Gerichtsentscheid: Firmengründer Jean-Claude Mas hat Patientinnen ...
Vier Jahre Haft für französischen Firmenchef. Betroffene Frauen sind erleichtert.

Karin Gasser muss ihr Leben lang mit möglichen Konsequenzen leben. Die Friseurin aus Lieserbrücke in Kärnten ist eine von 400.000 Frauen, denen billige PIP-Brustimplantate eingesetzt wurden. Bei der Kärntnerin wurden sie undicht, rannen aus. Sie hat das billige Industriesilikon für immer im Körper. Das kann Entzündungen, im schlimmsten Fall aber auch Krebs verursachen.

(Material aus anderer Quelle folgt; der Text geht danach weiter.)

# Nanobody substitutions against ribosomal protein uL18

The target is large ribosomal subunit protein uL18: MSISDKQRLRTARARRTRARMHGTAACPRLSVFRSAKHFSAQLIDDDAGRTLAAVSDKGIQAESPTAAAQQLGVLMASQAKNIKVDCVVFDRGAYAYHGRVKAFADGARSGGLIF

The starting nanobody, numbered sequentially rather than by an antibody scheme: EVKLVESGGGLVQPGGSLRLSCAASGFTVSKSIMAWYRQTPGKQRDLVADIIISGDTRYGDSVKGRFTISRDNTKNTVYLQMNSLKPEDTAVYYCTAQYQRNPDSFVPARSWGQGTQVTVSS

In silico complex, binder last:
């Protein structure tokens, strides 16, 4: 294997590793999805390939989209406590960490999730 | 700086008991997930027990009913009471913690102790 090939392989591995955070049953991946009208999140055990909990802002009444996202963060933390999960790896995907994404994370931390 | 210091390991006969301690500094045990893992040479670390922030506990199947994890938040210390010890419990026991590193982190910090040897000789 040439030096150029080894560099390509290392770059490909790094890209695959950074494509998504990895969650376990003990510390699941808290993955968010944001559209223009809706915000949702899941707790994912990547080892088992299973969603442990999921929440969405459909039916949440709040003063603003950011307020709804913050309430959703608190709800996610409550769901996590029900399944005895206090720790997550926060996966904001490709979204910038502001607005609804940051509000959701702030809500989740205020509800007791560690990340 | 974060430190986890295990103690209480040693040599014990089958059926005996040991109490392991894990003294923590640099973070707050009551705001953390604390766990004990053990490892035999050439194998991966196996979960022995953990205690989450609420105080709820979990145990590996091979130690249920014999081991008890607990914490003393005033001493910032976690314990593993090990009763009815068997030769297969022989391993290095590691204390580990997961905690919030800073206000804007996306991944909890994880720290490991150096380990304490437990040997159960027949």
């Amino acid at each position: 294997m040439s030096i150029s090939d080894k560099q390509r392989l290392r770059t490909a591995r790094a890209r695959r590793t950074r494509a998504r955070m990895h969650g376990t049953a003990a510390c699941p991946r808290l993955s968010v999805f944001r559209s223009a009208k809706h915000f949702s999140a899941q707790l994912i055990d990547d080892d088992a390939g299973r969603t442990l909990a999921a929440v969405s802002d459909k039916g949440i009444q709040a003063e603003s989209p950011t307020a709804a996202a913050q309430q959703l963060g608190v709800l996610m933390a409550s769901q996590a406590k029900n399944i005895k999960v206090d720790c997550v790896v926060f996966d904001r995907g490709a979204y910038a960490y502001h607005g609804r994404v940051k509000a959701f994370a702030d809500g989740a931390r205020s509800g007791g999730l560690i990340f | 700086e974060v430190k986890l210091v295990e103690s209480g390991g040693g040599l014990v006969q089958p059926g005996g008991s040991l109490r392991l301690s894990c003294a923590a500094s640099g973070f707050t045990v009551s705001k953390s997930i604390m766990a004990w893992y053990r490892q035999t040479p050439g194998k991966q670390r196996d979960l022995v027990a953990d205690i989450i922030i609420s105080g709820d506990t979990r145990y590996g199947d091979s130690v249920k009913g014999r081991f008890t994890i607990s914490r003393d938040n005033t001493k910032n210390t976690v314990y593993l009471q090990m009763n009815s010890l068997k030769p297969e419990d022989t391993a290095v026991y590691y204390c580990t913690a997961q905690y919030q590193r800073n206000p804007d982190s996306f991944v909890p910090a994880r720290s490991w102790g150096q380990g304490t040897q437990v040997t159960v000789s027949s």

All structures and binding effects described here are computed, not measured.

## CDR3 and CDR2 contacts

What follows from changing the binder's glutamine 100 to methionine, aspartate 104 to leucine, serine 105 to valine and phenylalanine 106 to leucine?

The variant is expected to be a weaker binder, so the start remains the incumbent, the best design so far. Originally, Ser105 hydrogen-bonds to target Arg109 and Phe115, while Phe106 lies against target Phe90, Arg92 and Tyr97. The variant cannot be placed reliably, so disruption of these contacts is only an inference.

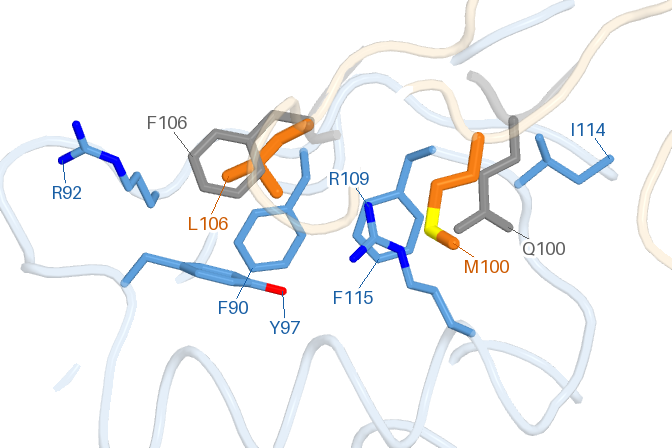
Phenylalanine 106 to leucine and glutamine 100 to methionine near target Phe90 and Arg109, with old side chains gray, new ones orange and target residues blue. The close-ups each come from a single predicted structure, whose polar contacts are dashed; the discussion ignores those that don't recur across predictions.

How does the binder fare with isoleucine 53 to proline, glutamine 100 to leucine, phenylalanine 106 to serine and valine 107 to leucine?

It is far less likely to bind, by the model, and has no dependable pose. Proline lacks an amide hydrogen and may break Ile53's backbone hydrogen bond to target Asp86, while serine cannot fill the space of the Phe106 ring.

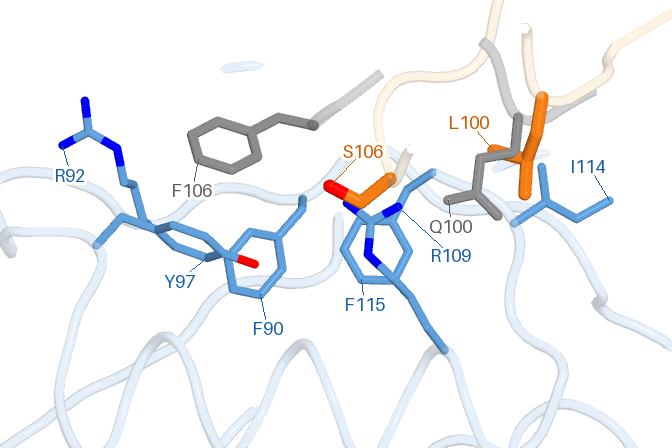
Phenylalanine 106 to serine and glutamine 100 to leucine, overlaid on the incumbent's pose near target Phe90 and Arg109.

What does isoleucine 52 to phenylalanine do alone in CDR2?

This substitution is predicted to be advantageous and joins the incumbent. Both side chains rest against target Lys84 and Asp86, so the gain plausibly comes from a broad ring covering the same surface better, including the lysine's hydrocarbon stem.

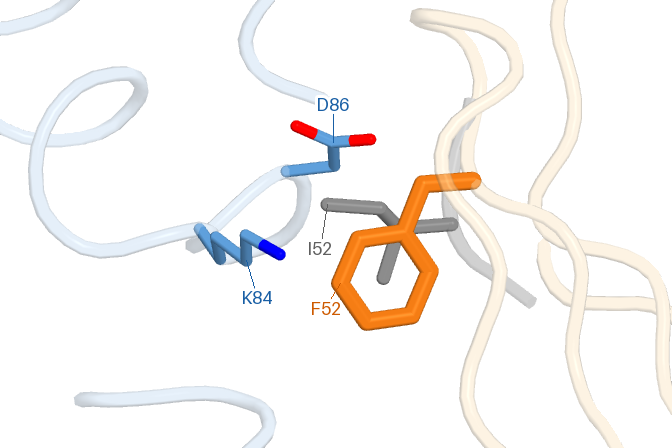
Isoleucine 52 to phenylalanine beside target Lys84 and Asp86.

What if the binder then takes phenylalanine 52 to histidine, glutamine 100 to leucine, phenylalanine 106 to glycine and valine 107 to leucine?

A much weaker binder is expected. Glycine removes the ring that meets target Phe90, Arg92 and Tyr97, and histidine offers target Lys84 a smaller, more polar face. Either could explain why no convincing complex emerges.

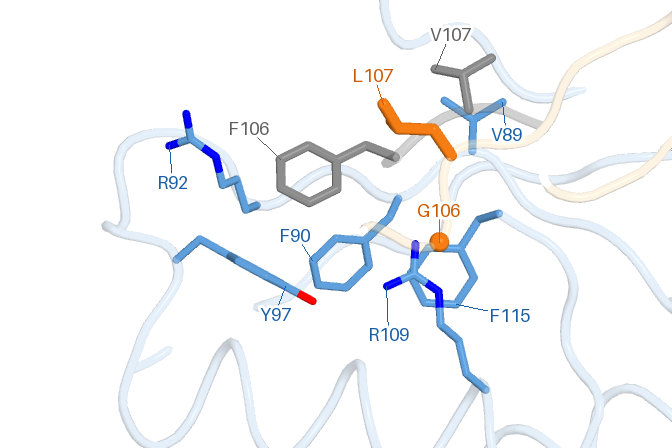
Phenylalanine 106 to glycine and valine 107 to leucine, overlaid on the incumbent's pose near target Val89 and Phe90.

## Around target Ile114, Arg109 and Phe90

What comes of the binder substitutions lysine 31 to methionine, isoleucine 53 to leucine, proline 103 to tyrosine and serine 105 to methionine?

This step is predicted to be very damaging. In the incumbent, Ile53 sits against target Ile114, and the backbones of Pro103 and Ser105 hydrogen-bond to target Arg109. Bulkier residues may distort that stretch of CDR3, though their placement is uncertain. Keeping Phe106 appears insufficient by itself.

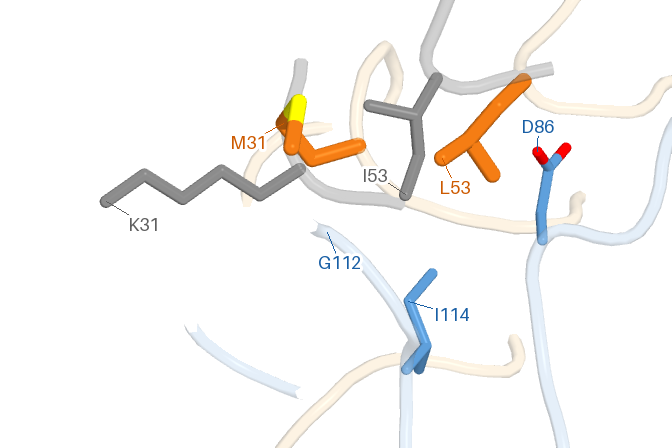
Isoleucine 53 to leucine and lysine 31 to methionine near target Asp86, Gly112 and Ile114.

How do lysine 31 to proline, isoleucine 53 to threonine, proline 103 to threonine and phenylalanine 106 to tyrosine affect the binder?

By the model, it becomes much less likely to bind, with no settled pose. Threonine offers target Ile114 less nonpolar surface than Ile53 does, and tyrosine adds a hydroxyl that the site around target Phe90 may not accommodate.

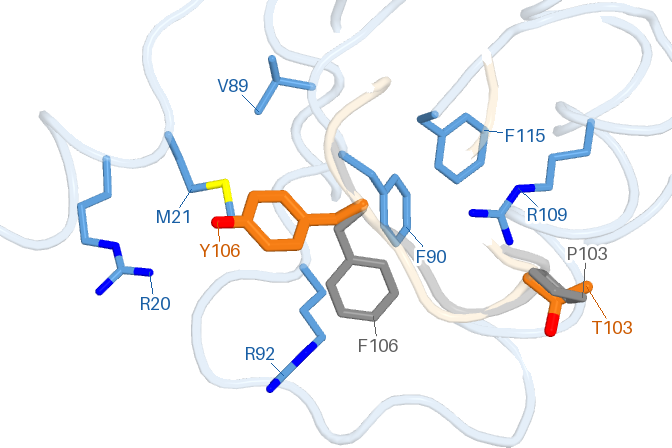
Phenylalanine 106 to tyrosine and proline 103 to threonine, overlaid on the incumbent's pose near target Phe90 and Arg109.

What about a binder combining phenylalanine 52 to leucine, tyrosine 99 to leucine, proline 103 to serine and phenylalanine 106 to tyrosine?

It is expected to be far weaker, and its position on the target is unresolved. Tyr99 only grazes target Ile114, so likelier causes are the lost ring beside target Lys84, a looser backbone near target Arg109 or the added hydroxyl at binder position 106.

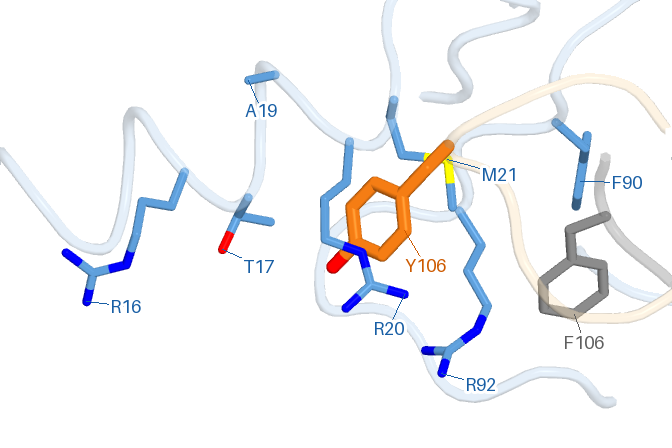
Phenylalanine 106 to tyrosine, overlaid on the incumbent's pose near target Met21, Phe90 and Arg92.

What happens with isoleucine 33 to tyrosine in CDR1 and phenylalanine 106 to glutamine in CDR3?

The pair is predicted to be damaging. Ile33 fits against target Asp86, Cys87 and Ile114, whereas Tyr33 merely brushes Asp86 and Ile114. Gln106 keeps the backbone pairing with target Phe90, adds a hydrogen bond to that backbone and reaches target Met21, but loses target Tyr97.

Am Dienstag wurde PIP-Gründer Jean-Claude Mas in Frankreich zu vier Jahren unbedingter Haft, 75.000 Euro Geldstrafe plus Berufsverbot verurteilt; nicht rechtskräftig. „Genugtuung ist das keine“, sagt Gasser. „Aber zumindest zeigt das, dass man damit nicht ungestraft davonkommt.“

73 Österreicherinnen

Rund 7400 Frauen hatten sich bei dem Verfahren in Marseille als Privatbeteiligte angeschlossen. 73 davon aus Österreich – der Verein für Konsumenteninformation (VKI) vertrat sie. Schadenersatz haben sie bis heute keinen bekommen. Die Firma PIP ist pleite, der Firmengründer angeblich ebenso. Die Versicherung sträubt sich – ein Rechtsstreit mit dem VKI läuft.

Karin Gasser geht’s nicht ums Geld. „Es geht um die Gesundheit“, sagt sie. Nach einer Schwangerschaft hatte sie entschieden, sich die Brust machen zu lassen. „Die erste Operation war ein optischer Verhau“, sagt sie. „Dann bin ich auf Empfehlung nach Karlsruhe gegangen. Das optische Ergebnis war super, aber es war das falsche Produkt“, erinnert sie sich. Dass sie PIP-Implantate hat, wusste sie gar nicht. „Ich habe davon in den Medien erfahren, hab mir noch gedacht: Die armen Frauen.“ Ein Blick in den Implantate-Pass machte allerdings klar: Auch sie gehört dazu. Was sie besonders ärgert: „Dass die Implantate ein TÜV-Siegel hatten.“

Auch die Grazer Beamtin Marie-Claude Putier ist eine Betroffene. Das Urteil gegen den Firmenchef nahm sie mit Genugtuung auf. „Er verdient’s, er ist zur Rechenschaft gezogen worden.“ 2009 musste ihr nach der Krebsdiagnose die rechte Brust abgenommen und durch ein Implantat ersetzt werden. Doch wie sich herausstellte, war auch bei ihr eines von PIP verwendet worden.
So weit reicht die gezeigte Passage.